## About this task
What you give back should match the entries below character for character.

## Information
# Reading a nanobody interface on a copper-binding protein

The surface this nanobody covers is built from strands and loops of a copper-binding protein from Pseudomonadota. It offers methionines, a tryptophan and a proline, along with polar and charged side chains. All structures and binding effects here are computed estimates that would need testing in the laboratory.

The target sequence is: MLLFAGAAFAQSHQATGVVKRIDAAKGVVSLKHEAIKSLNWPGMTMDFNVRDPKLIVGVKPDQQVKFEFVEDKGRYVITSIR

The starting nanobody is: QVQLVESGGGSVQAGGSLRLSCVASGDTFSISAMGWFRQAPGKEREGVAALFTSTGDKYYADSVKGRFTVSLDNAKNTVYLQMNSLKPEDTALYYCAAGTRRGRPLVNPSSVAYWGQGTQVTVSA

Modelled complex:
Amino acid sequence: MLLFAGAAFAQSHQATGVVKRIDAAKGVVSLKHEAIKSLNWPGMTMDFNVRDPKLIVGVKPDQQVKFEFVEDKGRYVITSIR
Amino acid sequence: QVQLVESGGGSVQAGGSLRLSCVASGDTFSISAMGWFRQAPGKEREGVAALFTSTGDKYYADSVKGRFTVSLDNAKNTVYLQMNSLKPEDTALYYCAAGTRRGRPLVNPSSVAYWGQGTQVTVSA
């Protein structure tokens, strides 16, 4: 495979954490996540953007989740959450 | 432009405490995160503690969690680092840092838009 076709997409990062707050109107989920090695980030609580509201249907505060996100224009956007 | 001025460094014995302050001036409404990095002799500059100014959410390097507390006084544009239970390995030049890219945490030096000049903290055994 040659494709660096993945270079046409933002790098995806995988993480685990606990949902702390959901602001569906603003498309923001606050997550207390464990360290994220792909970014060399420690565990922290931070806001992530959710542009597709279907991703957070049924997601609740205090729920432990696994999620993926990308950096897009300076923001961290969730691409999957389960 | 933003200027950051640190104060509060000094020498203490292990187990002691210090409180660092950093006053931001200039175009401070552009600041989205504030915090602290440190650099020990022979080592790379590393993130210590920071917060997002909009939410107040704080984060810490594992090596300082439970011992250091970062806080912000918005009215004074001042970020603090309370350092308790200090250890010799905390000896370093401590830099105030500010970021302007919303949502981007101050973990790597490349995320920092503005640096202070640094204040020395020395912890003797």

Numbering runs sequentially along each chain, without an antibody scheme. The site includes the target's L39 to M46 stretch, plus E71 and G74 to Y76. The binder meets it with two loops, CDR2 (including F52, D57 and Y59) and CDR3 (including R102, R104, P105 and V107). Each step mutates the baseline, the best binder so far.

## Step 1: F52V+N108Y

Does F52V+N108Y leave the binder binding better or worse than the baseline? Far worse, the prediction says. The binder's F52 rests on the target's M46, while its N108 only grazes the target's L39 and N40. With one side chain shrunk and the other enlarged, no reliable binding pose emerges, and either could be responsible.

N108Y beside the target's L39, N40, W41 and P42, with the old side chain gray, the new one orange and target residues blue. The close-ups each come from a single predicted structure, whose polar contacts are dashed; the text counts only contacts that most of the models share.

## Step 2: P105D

## Result
# Reading a nanobody interface on a copper-binding protein

The surface this nanobody covers is built from strands and loops of a copper-binding protein from Pseudomonadota. It offers methionines, a tryptophan and a proline, along with polar and charged side chains. All structures and binding effects here are computed estimates that would need testing in the laboratory.

The target sequence is: MLLFAGAAFAQSHQATGVVKRIDAAKGVVSLKHEAIKSLNWPGMTMDFNVRDPKLIVGVKPDQQVKFEFVEDKGRYVITSIR

The starting nanobody is: QVQLVESGGGSVQAGGSLRLSCVASGDTFSISAMGWFRQAPGKEREGVAALFTSTGDKYYADSVKGRFTVSLDNAKNTVYLQMNSLKPEDTALYYCAAGTRRGRPLVNPSSVAYWGQGTQVTVSA

Modelled complex:
Amino acid sequence: MLLFAGAAFAQSHQATGVVKRIDAAKGVVSLKHEAIKSLNWPGMTMDFNVRDPKLIVGVKPDQQVKFEFVEDKGRYVITSIR
Amino acid sequence: QVQLVESGGGSVQAGGSLRLSCVASGDTFSISAMGWFRQAPGKEREGVAALFTSTGDKYYADSVKGRFTVSLDNAKNTVYLQMNSLKPEDTALYYCAAGTRRGRPLVNPSSVAYWGQGTQVTVSA
């Protein structure tokens, strides 16, 4: 495979954490996540953007989740959450 | 432009405490995160503690969690680092840092838009 076709997409990062707050109107989920090695980030609580509201249907505060996100224009956007 | 001025460094014995302050001036409404990095002799500059100014959410390097507390006084544009239970390995030049890219945490030096000049903290055994 040659494709660096993945270079046409933002790098995806995988993480685990606990949902702390959901602001569906603003498309923001606050997550207390464990360290994220792909970014060399420690565990922290931070806001992530959710542009597709279907991703957070049924997601609740205090729920432990696994999620993926990308950096897009300076923001961290969730691409999957389960 | 933003200027950051640190104060509060000094020498203490292990187990002691210090409180660092950093006053931001200039175009401070552009600041989205504030915090602290440190650099020990022979080592790379590393993130210590920071917060997002909009939410107040704080984060810490594992090596300082439970011992250091970062806080912000918005009215004074001042970020603090309370350092308790200090250890010799905390000896370093401590830099105030500010970021302007919303949502981007101050973990790597490349995320920092503005640096202070640094204040020395020395912890003797």

Numbering runs sequentially along each chain, without an antibody scheme. The site includes the target's L39 to M46 stretch, plus E71 and G74 to Y76. The binder meets it with two loops, CDR2 (including F52, D57 and Y59) and CDR3 (including R102, R104, P105 and V107). Each step mutates the baseline, the best binder so far.

## Step 1: F52V+N108Y

Does F52V+N108Y leave the binder binding better or worse than the baseline? Far worse, the prediction says. The binder's F52 rests on the target's M46, while its N108 only grazes the target's L39 and N40. With one side chain shrunk and the other enlarged, no reliable binding pose emerges, and either could be responsible.

N108Y beside the target's L39, N40, W41 and P42, with the old side chain gray, the new one orange and target residues blue. The close-ups each come from a single predicted structure, whose polar contacts are dashed; the text counts only contacts that most of the models share.

## Step 2: P105D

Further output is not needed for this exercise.